Today’s model question is based on an editorial on gender budgeting, published in The Hindu on September 16, 2025, under the title “India’s Economic Ambitions Need Better Gender Data.” It is aligned with the UPSC Mains syllabus and aims to help aspirants link contemporary policy debates with exam-focused answer writing.
India’s gender gap is not new, but India’s response to it must evolve. Examine the role of gender-disaggregated data in shaping inclusive policy and economic growth.
Answer: India ranks 131/148 in the Global Gender Gap Report 2025, with women contributing only 18% of GDP despite being nearly half the population. Inclusive growth requires that women’s role be visible in data and policy.
Role of gender-disaggregated data
- Visibility: Exposes structural barriers like poor transition from skilling to entrepreneurship.
- Targeted policy design: Uttar Pradesh’s WEE Index guided reforms in transport recruitment and infrastructure.
- Evidence-based budgeting: Data ensures effective gender budgeting, linking resources to gaps.
- Monitoring & accountability: Departmental MIS with sex-disaggregated data allows course correction.
- Regional growth: District-level insights can help states achieve trillion-dollar economy goals.
- Challenges: fragmented data collection, undercounting unpaid work, weak local capacity.
- Way forward: make gender disaggregation mandatory across departments, scale tools like WEE Index, strengthen gender budgeting, conduct independent gender audits, and build local capacity for data use.
- Conclusion: Gender data is not just a statistical requirement but a governance tool.

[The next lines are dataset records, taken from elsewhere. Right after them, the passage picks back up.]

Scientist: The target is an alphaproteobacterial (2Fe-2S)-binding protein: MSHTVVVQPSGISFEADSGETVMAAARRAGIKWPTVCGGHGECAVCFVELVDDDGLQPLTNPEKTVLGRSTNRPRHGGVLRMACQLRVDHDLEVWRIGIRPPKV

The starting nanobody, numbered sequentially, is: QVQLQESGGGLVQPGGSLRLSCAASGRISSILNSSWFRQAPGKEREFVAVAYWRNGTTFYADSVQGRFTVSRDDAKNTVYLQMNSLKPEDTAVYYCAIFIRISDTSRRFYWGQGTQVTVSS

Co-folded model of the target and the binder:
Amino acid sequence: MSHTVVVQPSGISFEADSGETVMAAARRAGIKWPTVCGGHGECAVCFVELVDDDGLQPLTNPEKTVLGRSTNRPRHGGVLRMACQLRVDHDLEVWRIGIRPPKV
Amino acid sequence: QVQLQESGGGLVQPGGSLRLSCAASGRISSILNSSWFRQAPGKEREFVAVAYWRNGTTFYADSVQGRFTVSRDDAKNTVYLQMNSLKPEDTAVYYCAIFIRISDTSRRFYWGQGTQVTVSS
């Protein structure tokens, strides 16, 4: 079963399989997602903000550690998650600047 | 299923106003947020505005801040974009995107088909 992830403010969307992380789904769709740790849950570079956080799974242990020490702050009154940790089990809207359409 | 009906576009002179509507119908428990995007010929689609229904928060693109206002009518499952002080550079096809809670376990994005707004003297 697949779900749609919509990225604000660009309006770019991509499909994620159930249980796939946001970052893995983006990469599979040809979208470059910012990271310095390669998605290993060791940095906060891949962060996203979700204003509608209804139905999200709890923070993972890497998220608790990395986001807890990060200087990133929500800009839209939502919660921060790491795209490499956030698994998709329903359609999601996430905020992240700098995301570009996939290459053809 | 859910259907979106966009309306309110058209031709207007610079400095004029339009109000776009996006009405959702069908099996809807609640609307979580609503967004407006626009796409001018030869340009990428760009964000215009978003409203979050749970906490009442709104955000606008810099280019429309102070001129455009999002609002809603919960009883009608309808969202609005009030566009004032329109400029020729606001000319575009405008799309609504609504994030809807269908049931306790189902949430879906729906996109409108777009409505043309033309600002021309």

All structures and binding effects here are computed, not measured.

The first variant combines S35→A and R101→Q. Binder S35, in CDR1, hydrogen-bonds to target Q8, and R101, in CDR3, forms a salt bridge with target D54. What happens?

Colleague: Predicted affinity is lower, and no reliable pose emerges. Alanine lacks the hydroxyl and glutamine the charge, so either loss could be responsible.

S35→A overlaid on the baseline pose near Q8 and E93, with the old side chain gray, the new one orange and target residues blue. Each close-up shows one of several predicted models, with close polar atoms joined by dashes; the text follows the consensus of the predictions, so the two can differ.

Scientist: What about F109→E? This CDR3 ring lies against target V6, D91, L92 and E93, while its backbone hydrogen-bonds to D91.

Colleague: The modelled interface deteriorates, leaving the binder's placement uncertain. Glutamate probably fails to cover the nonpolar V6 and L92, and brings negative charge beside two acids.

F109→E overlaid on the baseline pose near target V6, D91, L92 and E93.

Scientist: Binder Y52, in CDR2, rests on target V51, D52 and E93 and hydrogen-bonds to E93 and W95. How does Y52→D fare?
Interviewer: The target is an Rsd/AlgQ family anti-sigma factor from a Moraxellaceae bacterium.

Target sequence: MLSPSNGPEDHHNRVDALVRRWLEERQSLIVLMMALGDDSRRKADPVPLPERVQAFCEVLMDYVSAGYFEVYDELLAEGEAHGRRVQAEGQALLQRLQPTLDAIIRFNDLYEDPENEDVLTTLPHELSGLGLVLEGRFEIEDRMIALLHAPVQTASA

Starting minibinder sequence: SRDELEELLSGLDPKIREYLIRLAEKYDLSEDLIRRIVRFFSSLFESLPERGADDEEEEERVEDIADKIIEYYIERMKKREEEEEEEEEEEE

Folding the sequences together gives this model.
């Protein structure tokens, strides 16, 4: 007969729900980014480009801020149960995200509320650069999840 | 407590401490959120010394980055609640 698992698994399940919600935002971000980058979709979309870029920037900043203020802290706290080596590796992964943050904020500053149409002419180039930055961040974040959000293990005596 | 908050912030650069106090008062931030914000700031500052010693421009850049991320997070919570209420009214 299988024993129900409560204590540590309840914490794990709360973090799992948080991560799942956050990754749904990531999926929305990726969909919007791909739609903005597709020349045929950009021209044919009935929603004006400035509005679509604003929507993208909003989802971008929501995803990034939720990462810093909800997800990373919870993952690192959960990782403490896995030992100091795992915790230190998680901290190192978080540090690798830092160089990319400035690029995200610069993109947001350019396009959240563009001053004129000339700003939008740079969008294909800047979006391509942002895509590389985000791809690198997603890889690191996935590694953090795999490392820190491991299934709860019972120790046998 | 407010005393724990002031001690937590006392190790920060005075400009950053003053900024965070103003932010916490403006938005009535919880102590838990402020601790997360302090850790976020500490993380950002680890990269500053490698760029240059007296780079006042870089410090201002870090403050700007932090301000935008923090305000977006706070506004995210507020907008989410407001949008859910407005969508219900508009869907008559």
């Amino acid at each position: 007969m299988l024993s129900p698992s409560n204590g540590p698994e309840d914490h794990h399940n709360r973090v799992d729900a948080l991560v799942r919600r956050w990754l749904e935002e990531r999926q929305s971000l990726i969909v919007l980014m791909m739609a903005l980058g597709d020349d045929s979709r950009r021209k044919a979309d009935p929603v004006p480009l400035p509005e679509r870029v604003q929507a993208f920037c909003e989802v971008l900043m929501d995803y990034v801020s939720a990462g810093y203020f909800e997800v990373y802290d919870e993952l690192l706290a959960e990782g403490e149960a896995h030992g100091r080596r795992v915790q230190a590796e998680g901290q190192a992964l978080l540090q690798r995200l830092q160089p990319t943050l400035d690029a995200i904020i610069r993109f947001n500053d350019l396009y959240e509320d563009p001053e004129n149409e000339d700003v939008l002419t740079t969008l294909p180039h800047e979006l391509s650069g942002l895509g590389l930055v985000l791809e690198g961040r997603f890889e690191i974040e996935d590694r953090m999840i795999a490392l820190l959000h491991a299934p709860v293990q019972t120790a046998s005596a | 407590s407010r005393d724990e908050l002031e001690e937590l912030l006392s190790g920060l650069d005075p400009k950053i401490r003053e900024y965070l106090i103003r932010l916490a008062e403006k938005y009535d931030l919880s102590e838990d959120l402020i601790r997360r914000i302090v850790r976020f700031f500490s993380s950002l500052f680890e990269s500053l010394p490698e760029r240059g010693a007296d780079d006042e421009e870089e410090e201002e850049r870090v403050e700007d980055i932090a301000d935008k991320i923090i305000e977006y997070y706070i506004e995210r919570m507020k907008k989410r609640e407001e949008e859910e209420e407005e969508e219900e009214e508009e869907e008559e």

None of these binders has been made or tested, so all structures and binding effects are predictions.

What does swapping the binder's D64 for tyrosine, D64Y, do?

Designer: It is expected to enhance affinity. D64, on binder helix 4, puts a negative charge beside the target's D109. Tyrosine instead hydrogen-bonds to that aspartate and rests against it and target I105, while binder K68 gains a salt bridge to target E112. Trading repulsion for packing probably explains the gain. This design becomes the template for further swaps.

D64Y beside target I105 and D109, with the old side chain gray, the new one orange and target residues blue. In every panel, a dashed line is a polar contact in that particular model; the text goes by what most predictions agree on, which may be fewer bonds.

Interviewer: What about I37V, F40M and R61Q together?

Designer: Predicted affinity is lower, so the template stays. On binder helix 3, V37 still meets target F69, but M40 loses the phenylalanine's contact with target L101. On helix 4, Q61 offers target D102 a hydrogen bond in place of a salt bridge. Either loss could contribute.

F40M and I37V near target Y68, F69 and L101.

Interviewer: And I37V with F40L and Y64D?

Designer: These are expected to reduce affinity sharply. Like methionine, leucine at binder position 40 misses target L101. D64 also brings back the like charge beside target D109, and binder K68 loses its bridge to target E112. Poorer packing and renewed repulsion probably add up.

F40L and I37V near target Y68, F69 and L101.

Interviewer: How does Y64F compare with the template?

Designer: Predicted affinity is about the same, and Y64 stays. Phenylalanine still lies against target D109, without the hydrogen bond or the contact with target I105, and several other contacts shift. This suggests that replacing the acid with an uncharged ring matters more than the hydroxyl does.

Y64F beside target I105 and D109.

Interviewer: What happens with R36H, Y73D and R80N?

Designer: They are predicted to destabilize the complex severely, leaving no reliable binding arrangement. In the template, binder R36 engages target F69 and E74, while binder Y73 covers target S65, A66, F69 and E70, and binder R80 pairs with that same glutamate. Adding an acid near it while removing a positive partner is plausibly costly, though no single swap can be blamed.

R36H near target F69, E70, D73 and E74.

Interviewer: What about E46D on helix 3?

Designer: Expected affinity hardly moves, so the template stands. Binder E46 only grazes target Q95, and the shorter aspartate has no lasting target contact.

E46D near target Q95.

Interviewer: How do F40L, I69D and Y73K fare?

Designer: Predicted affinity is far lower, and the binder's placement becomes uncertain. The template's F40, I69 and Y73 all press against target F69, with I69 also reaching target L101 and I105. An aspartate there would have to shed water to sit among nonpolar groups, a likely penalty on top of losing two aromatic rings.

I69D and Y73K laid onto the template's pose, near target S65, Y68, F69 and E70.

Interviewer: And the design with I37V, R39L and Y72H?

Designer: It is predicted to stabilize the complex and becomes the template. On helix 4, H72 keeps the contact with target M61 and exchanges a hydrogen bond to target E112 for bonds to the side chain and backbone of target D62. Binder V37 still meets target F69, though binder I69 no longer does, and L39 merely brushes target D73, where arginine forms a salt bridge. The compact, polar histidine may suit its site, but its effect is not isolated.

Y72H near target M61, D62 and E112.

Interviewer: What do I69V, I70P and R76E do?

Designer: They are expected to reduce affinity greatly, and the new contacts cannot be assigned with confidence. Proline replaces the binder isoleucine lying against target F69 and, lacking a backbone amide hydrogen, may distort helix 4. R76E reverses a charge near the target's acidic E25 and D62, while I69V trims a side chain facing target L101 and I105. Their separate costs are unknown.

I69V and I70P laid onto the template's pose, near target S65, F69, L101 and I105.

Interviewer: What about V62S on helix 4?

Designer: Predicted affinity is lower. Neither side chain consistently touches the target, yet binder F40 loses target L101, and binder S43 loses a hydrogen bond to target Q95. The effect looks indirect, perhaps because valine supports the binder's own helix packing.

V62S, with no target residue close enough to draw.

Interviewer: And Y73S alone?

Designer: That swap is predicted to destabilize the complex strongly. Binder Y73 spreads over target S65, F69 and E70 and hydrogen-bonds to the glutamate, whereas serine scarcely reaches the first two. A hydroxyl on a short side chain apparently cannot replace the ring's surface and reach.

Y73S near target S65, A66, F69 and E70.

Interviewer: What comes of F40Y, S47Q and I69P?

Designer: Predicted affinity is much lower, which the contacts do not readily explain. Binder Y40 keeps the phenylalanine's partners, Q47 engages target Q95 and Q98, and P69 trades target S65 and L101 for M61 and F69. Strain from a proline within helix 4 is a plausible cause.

For India’s $30 trillion aspiration by 2047, embedding gender insights into every policy and budget is essential to unlock its full demographic dividend.
While India has made measurable progress in education, health, and financial inclusion for women, economic participation remains weak. Discuss the structural barriers responsible for this paradox.
India has improved female GER (46.3%), reduced MMR (97 per 100,000 live births), and expanded financial inclusion with 280 million Jan Dhan accounts. Yet, female labour force participation is only 41.7%, with 90% in informal jobs.
Structural barriers:
- Education–employment gap: High enrolment, but weak transition to STEM and skilled jobs.
- Unpaid care burden: Women spend 7× more time on household work than men.
- Patriarchal norms: Social expectations prioritise domestic roles.
- Workplace exclusion: Limited childcare, unsafe transport, lack of basic facilities.
- Credit access barriers: Women entrepreneurs face systemic hurdles in finance.
- Informalisation: Majority in low-paid, insecure jobs without social security.
- Policy gaps: Schemes like Beti Bachao Beti Padhao show uneven outcomes due to weak implementation.
Why paradox persists: gains in education/health are neutralised by poor skilling-employment linkages, undervaluation of unpaid work, and restricted job opportunities.
Way forward: invest in care economy, ensure equal pay and safe workspaces, gender-sensitive credit, and social norm transformation.
Conclusion: Social progress alone cannot guarantee economic empowerment. Dismantling structural barriers is vital for women’s full participation in India’s growth story.